My first post isn't going to be about who I am or what this blog is about, it's about a sign that went on while I was driving home this morning from a MOPS meeting. I heard a ding and looked down to see my "low wash" light had come on. I always chuckle when I see this come on because i remember the first time i saw it.
As a girl who's dad always did everything with the vehicles i had no idea what low wash meant. i had called my boyfriend (at the time) in a panic, "what does low wash mean?!" i fondly remember the long silence that came after and then a genuinely confused "what?". "low wash! it's on my dashboard", "oh. ok, it means your windshield washer fluid is low". I remember the duh feeling that washed over me as i thanked him and hung up the phone, i can only imagine what he was thinking. I digress though, it's a funny story, but that's not what I was thinking about when this sign came on.

I started thinking about our conversation at MOPS and how a lot of women today won't ask for help. We all seem to think that we have to take the weight of the world on and balance it on our head without asking for some assistance. I'm guilty. However once, when I did ask for help, no one really did and it's deterred me from doing so ever since. So when the Low Wash sign came on, it really struck me. Our vehicles are able to tell us when they need something. They have an annoying noise to remind you that your keys are still in the ignition, lights, dings and dongs to tell you when you're overheating or a fluid is low, tells you specifically to check your oil or your engine. And we listen! (Or we get our husband/dad/brother to check it out) Not only do pay attention to what the dashboard tells us, but we also pay attention to how it runs on a daily basis. If your brakes start squeaking, your headlight goes out or your tire goes flat, you do something about it.

So I ask you, if you had a sign come on today (or yesterday, or last week), what would it be?
Check Laundry Level
Low Energy
Overdoing it
Assistance Needed
Send Food
Need a Friend
Low H20 Level
Caution: Angry

Would you give yourself a check over if you discovered yourself feeling unwell/sad/angry?

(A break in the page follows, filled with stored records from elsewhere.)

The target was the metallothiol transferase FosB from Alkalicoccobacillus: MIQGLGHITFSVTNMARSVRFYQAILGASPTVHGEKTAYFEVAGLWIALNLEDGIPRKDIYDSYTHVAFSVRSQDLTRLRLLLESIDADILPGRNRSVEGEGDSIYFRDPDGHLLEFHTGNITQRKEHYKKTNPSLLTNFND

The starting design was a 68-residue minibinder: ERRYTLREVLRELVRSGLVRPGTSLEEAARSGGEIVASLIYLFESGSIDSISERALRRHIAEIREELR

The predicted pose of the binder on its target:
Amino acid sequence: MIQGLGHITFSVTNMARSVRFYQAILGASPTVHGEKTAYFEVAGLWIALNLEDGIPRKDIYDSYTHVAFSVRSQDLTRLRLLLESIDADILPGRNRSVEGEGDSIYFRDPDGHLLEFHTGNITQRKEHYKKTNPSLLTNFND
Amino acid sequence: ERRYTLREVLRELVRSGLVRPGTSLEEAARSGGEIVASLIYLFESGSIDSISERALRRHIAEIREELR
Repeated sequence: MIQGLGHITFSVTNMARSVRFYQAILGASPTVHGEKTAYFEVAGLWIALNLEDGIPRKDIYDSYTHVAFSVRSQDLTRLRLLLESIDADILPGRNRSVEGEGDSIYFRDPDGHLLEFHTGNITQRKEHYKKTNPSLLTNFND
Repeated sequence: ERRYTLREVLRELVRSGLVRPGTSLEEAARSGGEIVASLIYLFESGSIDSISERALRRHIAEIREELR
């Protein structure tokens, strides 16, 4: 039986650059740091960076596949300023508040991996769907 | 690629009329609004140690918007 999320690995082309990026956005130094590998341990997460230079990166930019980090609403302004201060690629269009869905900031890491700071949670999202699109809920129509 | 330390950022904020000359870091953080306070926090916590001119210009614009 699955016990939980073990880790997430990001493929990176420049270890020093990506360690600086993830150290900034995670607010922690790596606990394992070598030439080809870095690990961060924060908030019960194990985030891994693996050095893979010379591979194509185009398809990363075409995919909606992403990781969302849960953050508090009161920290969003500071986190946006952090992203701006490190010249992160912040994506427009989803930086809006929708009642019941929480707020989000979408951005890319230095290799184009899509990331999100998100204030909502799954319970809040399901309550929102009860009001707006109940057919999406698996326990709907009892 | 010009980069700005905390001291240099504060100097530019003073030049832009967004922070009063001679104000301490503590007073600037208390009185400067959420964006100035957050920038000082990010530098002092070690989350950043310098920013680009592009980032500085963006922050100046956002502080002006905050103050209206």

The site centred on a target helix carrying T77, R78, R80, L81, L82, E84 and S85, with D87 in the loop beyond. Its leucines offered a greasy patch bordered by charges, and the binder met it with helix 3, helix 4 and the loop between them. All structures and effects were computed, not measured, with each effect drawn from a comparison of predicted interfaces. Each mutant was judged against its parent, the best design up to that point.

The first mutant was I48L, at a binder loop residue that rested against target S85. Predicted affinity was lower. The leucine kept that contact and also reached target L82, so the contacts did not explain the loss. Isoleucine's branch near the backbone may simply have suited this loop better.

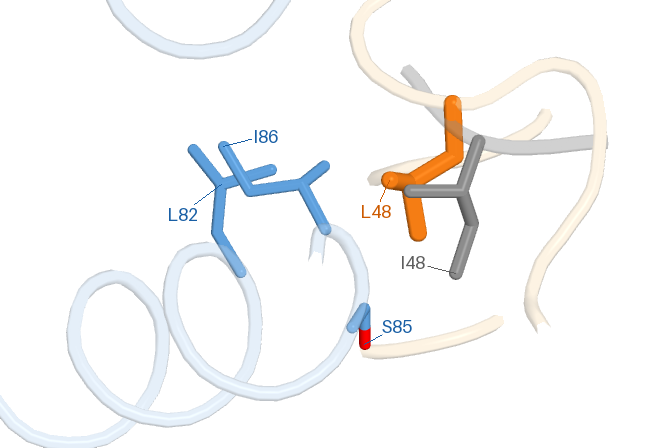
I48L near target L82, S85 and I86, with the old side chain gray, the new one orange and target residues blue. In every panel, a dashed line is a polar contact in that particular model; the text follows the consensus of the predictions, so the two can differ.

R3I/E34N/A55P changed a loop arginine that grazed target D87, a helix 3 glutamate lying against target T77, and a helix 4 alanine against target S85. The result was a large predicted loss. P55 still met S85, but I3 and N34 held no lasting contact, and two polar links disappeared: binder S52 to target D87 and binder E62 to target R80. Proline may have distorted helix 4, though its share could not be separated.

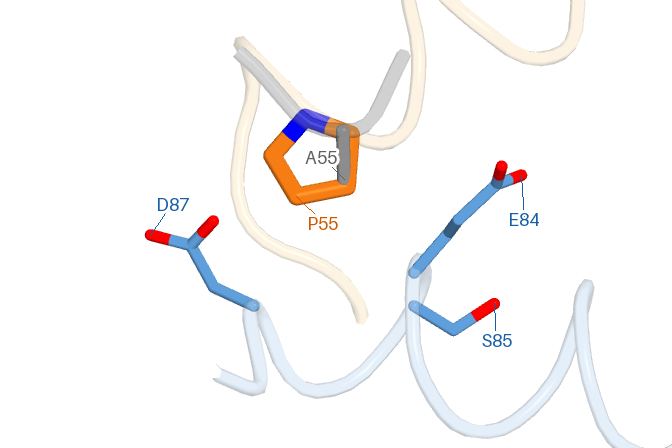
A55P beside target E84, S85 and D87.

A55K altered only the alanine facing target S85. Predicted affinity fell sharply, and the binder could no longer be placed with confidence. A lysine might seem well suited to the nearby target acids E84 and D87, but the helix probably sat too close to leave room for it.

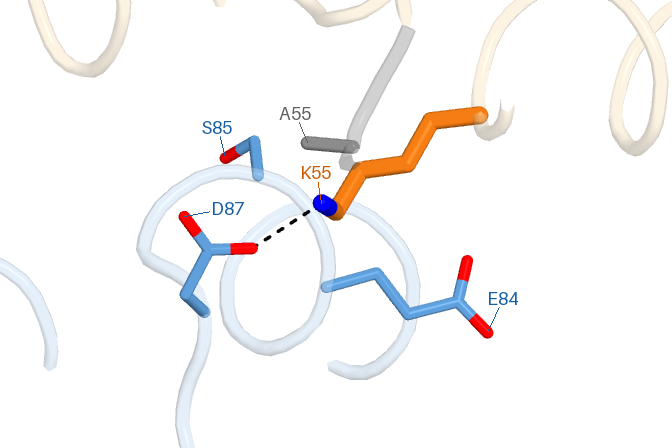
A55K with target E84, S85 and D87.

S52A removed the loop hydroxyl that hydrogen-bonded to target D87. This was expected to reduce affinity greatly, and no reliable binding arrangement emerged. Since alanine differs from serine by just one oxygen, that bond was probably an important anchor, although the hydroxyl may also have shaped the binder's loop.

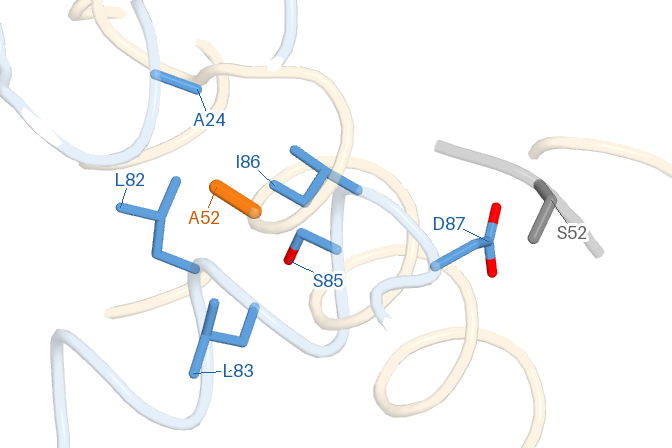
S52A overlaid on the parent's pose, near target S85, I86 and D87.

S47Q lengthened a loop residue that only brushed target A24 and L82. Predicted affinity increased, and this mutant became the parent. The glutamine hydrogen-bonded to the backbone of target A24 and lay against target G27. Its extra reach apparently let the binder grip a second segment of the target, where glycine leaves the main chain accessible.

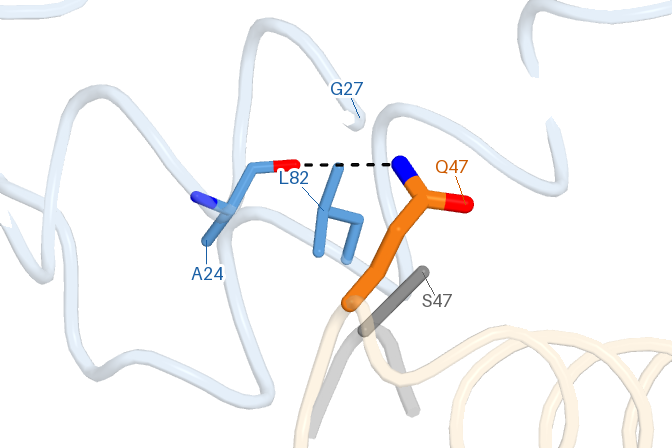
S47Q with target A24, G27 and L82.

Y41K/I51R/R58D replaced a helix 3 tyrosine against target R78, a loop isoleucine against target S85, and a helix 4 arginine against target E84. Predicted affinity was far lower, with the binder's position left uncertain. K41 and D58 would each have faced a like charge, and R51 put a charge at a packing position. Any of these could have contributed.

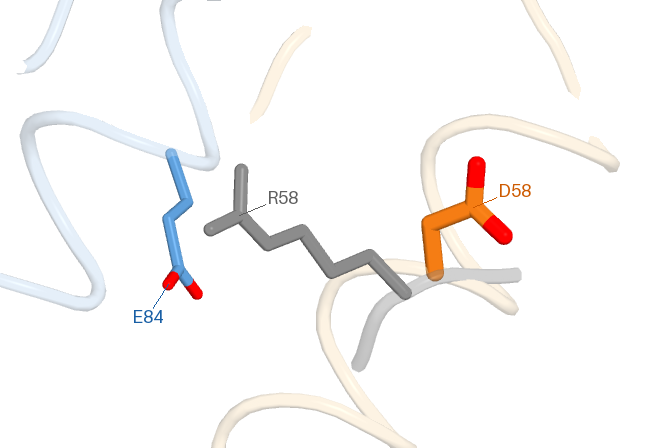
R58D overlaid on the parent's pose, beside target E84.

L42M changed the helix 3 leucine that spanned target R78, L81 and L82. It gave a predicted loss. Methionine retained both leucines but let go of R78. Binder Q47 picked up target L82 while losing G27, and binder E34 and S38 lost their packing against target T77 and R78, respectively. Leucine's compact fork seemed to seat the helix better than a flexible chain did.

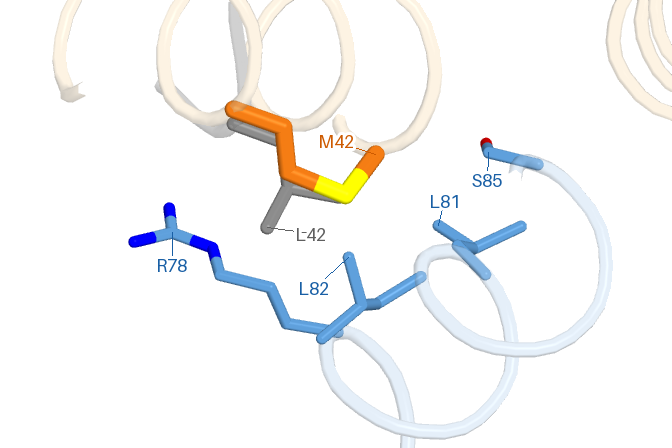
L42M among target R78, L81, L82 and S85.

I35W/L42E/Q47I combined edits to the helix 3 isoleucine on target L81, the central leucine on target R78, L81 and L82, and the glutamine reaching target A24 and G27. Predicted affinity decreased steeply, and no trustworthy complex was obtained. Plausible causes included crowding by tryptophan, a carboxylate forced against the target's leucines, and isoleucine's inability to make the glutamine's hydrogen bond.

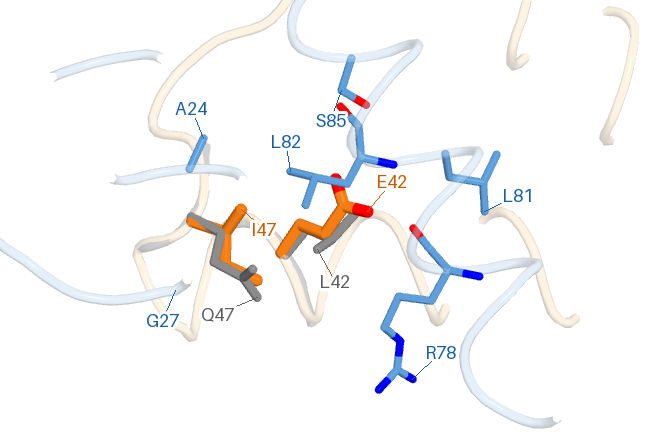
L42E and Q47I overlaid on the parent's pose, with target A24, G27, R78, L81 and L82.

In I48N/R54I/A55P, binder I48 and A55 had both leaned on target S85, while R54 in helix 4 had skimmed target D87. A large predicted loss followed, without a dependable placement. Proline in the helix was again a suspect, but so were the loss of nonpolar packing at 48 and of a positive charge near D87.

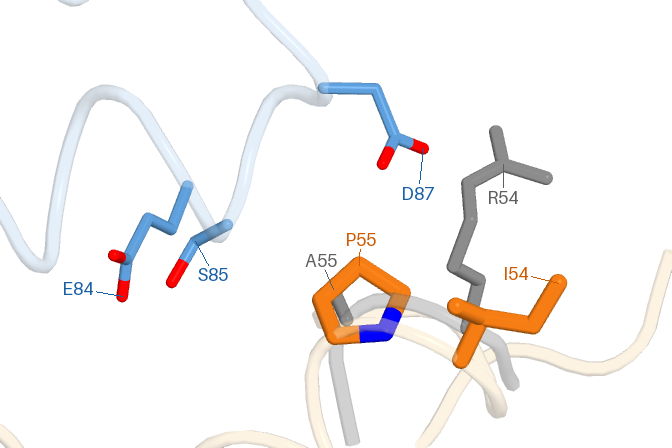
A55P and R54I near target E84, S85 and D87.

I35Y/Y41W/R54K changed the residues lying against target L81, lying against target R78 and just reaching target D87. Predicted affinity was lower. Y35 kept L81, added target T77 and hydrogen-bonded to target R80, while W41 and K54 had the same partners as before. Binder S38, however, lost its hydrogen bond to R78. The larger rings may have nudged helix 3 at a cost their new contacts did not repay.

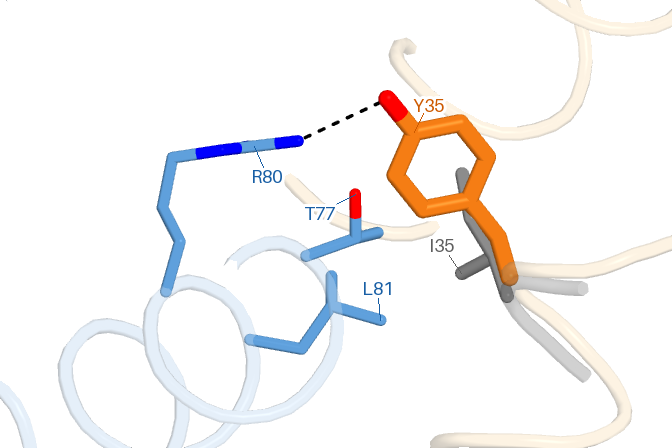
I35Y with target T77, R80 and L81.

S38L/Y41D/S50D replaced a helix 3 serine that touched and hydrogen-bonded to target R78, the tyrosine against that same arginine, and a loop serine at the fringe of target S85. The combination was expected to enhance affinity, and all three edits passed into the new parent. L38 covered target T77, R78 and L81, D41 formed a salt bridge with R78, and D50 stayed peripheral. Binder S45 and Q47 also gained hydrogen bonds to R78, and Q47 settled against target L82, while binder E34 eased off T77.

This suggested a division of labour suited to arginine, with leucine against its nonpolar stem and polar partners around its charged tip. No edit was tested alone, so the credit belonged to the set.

Would you call a friend to help you deal with the problem? You wouldn't leave yourself to break down on the side of the road with your car, so why was I sobbing in my car at a stop light while I was thinking about this? Because we just don't ask. As moms and women we GIVE. That's a great thing most of the time but when we don't check in every so many miles for our own tune up, we can get run down.

So my friends, I'm asking you to make a conscious effort to ASK. Be specific, be greatful, and most important, don't feel guilty. Chances are, you've done something nice for someone in the past and you deserve some good karma. If you're in a good place, DO something. Sometimes friends aren't so good at asking but you know they would love to come home to a vaccumed house, a meal at their door or a kid free morning, so just do it. Demand house keys, drop off food or arrange a playdate and tell them they are not required to be there. Whether you need help or are giving time, it all comes full circle. The most important thing though, is to ASK. It always seems like people are willing to help, but they need to know which specific thing would be most appreciated. Is it going for a coffee, or child care? TELL US!

If I had a sign today, it would be flashing "caution, stressed, may implode" or it would just clearly say "sad". What would yours be?